PATRICK BREEN: ”Sunday, November the 29th. Still snowing, now about three feet deep. Killed my last oxen today.
Monday, November the 30th. Snowing fast, about four or five feet deep. Looks as likely to continue as when it commenced. No living thing without wings can get about.
December the 1st, Tuesday. Our cattle all killed but three or four of them. The horses and Stanton’s mules gone, supposed lost in the snow. No hopes of finding them alive.”
NARRATOR: They began to mix what little meat remained with anything they could chew and swallow boiled hides, charred bones, twigs, bark, leaves. On December 15th one of the Reeds’ hired men, Balis Williams, died of malnutrition.
The Forlorn Hope
In mid-December, 15 of the strongest emigrants five women, nine men and a boy of 12 resolved to make another attempt to break out. An old Vermont farmer, Franklin Graves, fashioned crude snowshoes from oxbows and rawhide. On December 16th, with William Eddy and the Indians Lewis and Salvadore in the lead, they started out for the summit. They took six days’ starvation rations apiece. They called themselves ”the forlorn hope.” With each step, they sank a few inches into the 20-foot drifts, but the crude snowshoes buoyed them up. It took two grueling days to scale the summit. Once over the pass, the sun began to blind them. On the sixth day their food ran out. Charles Stanton, too blind and weak to carry on, urged his exhausted friends to go on without him. He was last seen sitting in the snow, calmly smoking his pipe.
By the ninth day out, they were hopelessly lost high in the California mountains. On Christmas Eve it began to snow again.
MARY GRAVES: ”What to do we did not know. Some of those who had children and families wished to go back, but the two Indians said they would go on. I told them I would go, too, for to go back and hear the cries of hunger from my brothers and sisters was more than I could stand. I would go as far as I could, let the consequences be what they might.”
NARRATOR: Darkness came and somehow they managed to light a fire. They had been three days without food of any kind and most of them were far gone. Even in their delirium they knew they were dying.
ELIZA DONNER: ”Even the wind seemed to hold its breath as the suggestion was made that were one to die, the rest might live. Then the suggestion was made that lots be cast and whoever drew the longest slip should be the sacrifice. The slips of paper were prepared and Patrick Dolan drew the fatal slip.”
NARRATOR: No one had the heart to kill him.
JESSE QUINN THORNTON: ”About 11:00 o’clock, the storm increased to a perfect tornado and in an instant blew away every spark of fire. The company were now engaged in imploring God for mercy and relief. That night’s bitter cries, anguish and despair never can be forgotten.”

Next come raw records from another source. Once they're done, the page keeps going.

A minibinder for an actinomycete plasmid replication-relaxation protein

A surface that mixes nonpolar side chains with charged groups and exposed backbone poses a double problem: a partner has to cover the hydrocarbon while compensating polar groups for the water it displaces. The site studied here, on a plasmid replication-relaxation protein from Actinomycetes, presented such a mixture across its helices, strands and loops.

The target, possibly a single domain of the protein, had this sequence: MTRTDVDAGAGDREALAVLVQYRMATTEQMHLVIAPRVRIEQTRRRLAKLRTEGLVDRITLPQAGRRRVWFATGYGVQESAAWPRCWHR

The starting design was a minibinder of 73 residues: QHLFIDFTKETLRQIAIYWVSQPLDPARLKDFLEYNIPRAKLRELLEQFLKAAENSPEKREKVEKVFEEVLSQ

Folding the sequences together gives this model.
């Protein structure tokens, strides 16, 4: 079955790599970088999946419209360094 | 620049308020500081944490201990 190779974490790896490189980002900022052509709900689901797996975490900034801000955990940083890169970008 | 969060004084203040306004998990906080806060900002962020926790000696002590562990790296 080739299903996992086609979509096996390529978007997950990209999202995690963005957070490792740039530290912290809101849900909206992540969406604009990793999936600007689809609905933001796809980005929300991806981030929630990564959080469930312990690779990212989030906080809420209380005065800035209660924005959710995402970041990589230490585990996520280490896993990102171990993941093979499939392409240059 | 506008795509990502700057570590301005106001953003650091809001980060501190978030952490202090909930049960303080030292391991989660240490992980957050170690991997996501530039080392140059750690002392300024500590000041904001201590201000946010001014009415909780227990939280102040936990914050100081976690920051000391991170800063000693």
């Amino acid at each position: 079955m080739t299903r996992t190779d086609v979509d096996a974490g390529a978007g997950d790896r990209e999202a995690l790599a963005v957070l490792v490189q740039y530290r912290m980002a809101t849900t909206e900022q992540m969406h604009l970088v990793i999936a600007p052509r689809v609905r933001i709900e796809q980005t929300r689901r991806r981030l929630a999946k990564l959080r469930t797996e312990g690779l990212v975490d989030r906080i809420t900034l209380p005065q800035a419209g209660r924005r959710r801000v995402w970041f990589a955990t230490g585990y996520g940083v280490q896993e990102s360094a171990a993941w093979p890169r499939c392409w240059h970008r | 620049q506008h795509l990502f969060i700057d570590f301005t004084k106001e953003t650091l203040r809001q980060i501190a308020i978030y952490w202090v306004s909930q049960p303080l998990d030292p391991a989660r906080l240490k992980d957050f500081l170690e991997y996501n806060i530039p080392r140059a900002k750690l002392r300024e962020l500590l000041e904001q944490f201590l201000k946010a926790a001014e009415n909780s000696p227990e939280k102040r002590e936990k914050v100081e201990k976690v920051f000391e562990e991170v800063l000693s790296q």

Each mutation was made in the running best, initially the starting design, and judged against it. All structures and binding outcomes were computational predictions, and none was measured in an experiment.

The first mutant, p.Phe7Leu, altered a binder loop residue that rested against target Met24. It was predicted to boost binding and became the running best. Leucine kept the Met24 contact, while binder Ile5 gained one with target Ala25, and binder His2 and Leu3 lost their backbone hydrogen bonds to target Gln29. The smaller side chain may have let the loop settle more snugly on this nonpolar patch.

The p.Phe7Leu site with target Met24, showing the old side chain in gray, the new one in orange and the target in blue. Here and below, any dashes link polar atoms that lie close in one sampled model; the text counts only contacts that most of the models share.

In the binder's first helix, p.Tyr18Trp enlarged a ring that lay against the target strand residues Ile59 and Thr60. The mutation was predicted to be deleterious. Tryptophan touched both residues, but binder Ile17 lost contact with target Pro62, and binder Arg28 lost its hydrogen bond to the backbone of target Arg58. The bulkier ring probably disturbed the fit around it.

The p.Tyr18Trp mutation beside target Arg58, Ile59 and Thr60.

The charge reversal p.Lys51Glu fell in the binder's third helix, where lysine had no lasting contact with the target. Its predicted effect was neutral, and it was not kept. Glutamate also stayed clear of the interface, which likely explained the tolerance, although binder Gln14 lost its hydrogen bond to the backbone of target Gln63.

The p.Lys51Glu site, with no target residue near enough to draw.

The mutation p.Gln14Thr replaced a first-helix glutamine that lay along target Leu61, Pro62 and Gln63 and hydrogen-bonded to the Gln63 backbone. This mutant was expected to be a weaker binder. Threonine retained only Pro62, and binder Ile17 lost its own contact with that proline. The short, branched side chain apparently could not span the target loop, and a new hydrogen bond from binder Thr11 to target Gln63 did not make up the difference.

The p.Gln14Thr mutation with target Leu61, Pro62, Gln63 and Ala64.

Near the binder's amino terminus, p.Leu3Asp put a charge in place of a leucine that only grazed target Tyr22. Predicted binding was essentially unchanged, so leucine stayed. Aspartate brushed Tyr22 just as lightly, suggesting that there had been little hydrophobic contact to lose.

NARRATOR: Somehow William Eddy got his dying companions to sit together in a ring and pulled blankets over them. A canopy of snow quickly covered the starving group. Antonio, a Mexican teamster, died. Franklin Graves was next. He died in the arms of his daughters Mary and Sarah. Patrick Dolan went insane and had to be held down by his companions. At last he slipped into a coma and died. Twelve-year-old Lem Murphy lay shuddering, all but dead. It stopped snowing. William Eddy crawled out of the white tomb where the dead and dying emigrants lay and managed to relight the fire. Someone cut the flesh from the arms and legs of Patrick Dolan. They roasted the meat and ate it, averting their faces from each other and weeping. Only the two Indians, Lewis and Salvadore, refused to eat. The hideous food revived them. The 10 surviving members of the ”forlorn hope” butchered what remained of their four dead friends, wrapped and carefully labeled the pieces so that no one had to eat their kin, and staggered on through the wilderness, cursing Lansford Hastings. Three days later there was again nothing left to eat. William Foster proposed murdering the Indians for food. William Eddy tried to talk him out of it, then told Lewis and Salvadore of the white man’s plan. The Indians stood disbelieving for a moment, then silently disappeared into the snowy woods.